Moynihan has no imminent plans to leave, but as his tenure moves on, so will the mystery of who will replace him. Those who were mature front runners have grown too old, while those recently promoted to Bank of America's management committee are too clear-faced.
That leaves Moynihan with a new challenge over the next few years: deciding who would best replace him and marketing that person to the world without alienating other top managers.
Who is a CEO and the place in which they sit is not a minor thing, said Sydney Finkelstein, professor at Dartmouth's Tuck School of Business.
Ken Lewis's predecessor, Moynihan, left after months of public drama and decisions that resulted in criticism from the lawmakers, regulators and investors, noted Finkelstein. Although Finkelstein has the bank on a much better footing, he has been there long enough for constituents to want a road map for the future, Moynihan said.

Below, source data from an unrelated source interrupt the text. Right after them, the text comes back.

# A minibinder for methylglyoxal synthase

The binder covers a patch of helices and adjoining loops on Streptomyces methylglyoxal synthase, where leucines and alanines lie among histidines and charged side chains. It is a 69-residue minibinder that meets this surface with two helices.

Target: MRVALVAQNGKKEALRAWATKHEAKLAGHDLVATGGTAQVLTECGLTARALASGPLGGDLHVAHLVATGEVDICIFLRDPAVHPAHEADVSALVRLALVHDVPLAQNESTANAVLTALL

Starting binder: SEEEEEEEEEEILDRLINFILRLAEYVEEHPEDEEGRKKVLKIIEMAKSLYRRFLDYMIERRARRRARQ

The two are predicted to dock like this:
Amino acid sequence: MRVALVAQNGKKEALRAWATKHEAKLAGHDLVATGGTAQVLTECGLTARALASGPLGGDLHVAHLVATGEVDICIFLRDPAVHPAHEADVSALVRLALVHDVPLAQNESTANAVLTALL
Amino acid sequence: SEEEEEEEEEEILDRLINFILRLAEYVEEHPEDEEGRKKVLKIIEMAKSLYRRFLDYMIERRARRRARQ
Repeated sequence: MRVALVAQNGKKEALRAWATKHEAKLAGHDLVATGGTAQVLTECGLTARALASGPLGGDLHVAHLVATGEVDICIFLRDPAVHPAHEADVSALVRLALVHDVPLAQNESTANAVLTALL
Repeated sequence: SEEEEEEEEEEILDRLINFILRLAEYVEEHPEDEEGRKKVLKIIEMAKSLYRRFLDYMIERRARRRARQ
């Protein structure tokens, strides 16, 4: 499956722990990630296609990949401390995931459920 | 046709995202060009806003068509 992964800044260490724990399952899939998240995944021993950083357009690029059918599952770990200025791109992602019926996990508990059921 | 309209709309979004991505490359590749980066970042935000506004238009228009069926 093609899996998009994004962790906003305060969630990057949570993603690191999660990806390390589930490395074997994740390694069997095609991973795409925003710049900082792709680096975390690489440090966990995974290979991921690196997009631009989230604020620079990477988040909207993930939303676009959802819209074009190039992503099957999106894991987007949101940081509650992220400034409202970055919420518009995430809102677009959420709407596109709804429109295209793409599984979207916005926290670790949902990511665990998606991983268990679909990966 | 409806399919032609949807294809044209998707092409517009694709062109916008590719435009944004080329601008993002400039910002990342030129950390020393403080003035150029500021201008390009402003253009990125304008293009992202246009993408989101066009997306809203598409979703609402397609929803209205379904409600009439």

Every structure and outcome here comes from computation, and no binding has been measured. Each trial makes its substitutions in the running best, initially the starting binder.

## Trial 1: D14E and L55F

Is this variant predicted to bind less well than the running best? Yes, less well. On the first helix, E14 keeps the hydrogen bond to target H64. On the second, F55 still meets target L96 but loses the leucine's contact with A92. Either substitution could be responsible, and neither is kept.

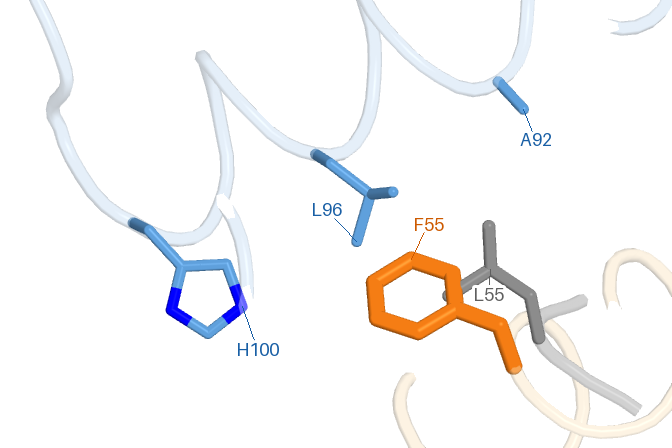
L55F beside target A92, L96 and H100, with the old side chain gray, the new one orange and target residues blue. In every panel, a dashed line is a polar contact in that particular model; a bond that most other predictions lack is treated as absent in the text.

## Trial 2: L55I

He said that you won't leave the bank in a mess like that. What are you planning on doing?
Moynihan was not available to respond in an interview, stated a spokesperson who declined to comment for this story.

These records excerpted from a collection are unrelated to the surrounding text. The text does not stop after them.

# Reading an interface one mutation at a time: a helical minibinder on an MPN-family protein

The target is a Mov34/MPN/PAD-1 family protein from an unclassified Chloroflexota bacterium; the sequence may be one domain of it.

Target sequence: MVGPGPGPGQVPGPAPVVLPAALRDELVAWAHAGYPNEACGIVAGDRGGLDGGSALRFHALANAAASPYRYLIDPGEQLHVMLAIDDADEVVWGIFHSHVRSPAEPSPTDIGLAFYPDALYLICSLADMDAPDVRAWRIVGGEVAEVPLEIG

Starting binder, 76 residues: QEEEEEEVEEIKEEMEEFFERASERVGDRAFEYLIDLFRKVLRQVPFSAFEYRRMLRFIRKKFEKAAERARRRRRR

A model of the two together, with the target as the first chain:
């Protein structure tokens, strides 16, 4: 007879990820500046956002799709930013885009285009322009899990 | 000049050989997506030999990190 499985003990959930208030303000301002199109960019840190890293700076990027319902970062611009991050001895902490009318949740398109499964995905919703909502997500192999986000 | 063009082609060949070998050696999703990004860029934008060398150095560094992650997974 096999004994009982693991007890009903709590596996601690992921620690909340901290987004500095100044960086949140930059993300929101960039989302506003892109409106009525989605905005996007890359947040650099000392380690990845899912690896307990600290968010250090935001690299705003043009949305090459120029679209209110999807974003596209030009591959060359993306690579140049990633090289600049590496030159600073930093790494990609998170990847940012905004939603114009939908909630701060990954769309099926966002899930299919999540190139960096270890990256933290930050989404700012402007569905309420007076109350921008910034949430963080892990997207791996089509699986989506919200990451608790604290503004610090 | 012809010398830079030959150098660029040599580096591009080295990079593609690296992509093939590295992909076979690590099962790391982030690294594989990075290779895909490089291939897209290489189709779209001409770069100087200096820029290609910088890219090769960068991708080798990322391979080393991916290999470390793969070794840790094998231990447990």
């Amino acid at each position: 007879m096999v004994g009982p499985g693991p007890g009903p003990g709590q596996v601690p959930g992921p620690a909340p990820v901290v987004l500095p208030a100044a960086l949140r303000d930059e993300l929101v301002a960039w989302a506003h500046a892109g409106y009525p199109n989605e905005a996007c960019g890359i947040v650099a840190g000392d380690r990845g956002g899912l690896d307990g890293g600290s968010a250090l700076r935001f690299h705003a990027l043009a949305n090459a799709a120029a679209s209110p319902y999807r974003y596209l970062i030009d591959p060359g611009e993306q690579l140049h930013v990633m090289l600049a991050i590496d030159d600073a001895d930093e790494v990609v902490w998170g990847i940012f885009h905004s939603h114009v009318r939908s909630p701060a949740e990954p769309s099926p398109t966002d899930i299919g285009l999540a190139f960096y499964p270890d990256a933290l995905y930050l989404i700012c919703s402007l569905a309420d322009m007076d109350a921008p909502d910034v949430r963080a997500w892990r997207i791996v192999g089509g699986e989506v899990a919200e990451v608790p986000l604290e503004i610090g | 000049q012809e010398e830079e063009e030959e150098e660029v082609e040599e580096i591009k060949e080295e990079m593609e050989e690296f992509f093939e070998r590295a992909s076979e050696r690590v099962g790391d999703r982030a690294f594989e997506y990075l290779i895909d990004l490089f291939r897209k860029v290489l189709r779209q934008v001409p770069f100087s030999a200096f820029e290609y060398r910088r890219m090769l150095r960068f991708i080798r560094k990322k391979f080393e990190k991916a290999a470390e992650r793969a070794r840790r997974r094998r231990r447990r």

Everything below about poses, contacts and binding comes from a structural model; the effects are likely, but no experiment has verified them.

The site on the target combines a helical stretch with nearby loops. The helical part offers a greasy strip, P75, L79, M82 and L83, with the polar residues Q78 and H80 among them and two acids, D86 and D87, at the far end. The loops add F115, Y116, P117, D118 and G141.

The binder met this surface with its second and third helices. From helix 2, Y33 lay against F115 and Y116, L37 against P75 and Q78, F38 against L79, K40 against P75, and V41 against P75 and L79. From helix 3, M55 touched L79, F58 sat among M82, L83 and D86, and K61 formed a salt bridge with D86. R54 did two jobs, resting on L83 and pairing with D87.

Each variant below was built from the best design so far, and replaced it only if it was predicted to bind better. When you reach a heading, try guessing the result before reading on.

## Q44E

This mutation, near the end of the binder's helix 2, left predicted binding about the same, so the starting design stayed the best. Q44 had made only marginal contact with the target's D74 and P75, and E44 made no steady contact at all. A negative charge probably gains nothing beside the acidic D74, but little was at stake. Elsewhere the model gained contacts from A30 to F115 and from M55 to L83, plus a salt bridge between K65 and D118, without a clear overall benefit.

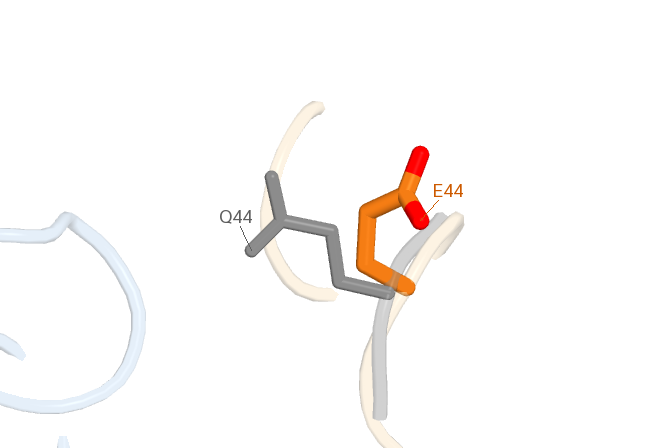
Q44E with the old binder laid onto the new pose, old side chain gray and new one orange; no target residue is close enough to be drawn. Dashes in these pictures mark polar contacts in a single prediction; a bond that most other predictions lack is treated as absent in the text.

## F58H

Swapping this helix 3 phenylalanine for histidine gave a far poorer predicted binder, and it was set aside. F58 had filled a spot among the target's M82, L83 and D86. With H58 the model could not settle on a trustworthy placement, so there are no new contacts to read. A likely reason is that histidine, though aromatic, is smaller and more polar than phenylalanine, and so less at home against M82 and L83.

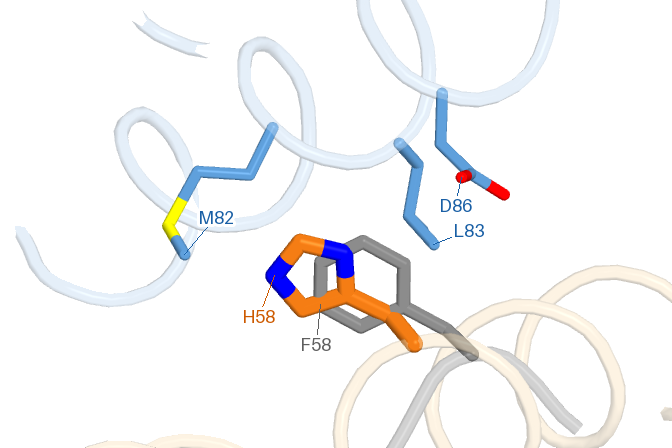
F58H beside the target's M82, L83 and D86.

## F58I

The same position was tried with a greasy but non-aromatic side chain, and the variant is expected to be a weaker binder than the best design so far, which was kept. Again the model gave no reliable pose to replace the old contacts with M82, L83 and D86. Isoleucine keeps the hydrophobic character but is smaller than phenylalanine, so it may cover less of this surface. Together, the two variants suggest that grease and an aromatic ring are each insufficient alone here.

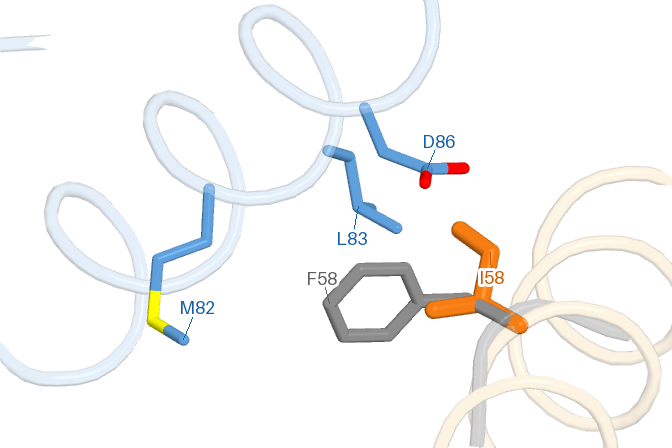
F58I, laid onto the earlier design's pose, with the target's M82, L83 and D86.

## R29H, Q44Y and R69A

It is not unusual to have leadership voids at companies with relatively fresh CEOs who want to groom deputies over 5- 10 years old. The situation is less common at companies with CEOs who have been in place for a long time and have effectively executed their visions, sources said.
Of the six largest U.S. banks, Bank of America is the only one to have updated CEOs in recent years or outlined a relatively clear succession plan lately.
Circumstances are different at each institution. But it leaves Moynihan as the longest tenured executive on Wall Street who has not offered a crisp idea of who will be next, said analysts.
Until now, Jeffery Harte wanted to see through the changes that he spearheaded, said Piper Sandler analyst Brian Moynihan. But now he has done this.
The perfect successor would be now 45-55 years old, have experience leading different parts of the Bank of America's eight businesses, be comfortable with regulators and understand the social purpose agenda of the bank, said several recruiters.
But that leaves no obvious internal candidate for him to follow them.
Now that he has four or five years of runway left, investors should rightfully say Hmmm', said one bank employee.
The Board of Directors takes succession planning seriously and has the topic on its agenda, said a different person who was familiar with the board's thinking. The Board met twice this year to discuss the topic.
They spoke on condition of anonymity to discuss professional issues or avoid confidential consequences for speaking to the press.
Steve Boland mentioned several Bank of America executives as contenders : Raul Anaya, Dean Athanasia, Jim DeMare and Andy Seig. They said that Mike Lyons and former SunTrust executive Mark Chancy are also possible.
No. 0: Moynihan 2, Tom Montag, could take charge if his boss forced to leave immediately. But in the 64th year, Montag is not seen as a long-term CEO candidate.
'RESPONSIBLE GROWTH' Few expect Bank of America to outline a detailed succession plan any time soon, but a prolonged search can be risky because the best people may grow impatient and leave, sources said.
Moynihan won his own succession battle partly because of his law skills. He spent years resolving hairy regulatory inquiries and litigations, including a $37 billion settlement in 2014 with the Justice Department.
He also set his sights on the cost-cutting and integrating a tangle of businesses that created Bank of America from deals over two decades.
Moynihan's strategy helped Bank of America create last year a $16.5 billion profit and 6.8% return on equity despite the coronavirus pandemic compared to a $6.8 billion profit and a 0.3% return on equity in 2009. Its share price was less than $43, compared with $16 when Moynihan took over the head of the company.
As the global economy recovers from COVID 19, and business starts to recover, analysts expect the bank to do even better.
Investors like Moynihan have embraced Warren Buffett's mantra of responsible growth. Buffett has sold nearly 12% of the Bank of America shares in three major segments, while accumulating at rivals.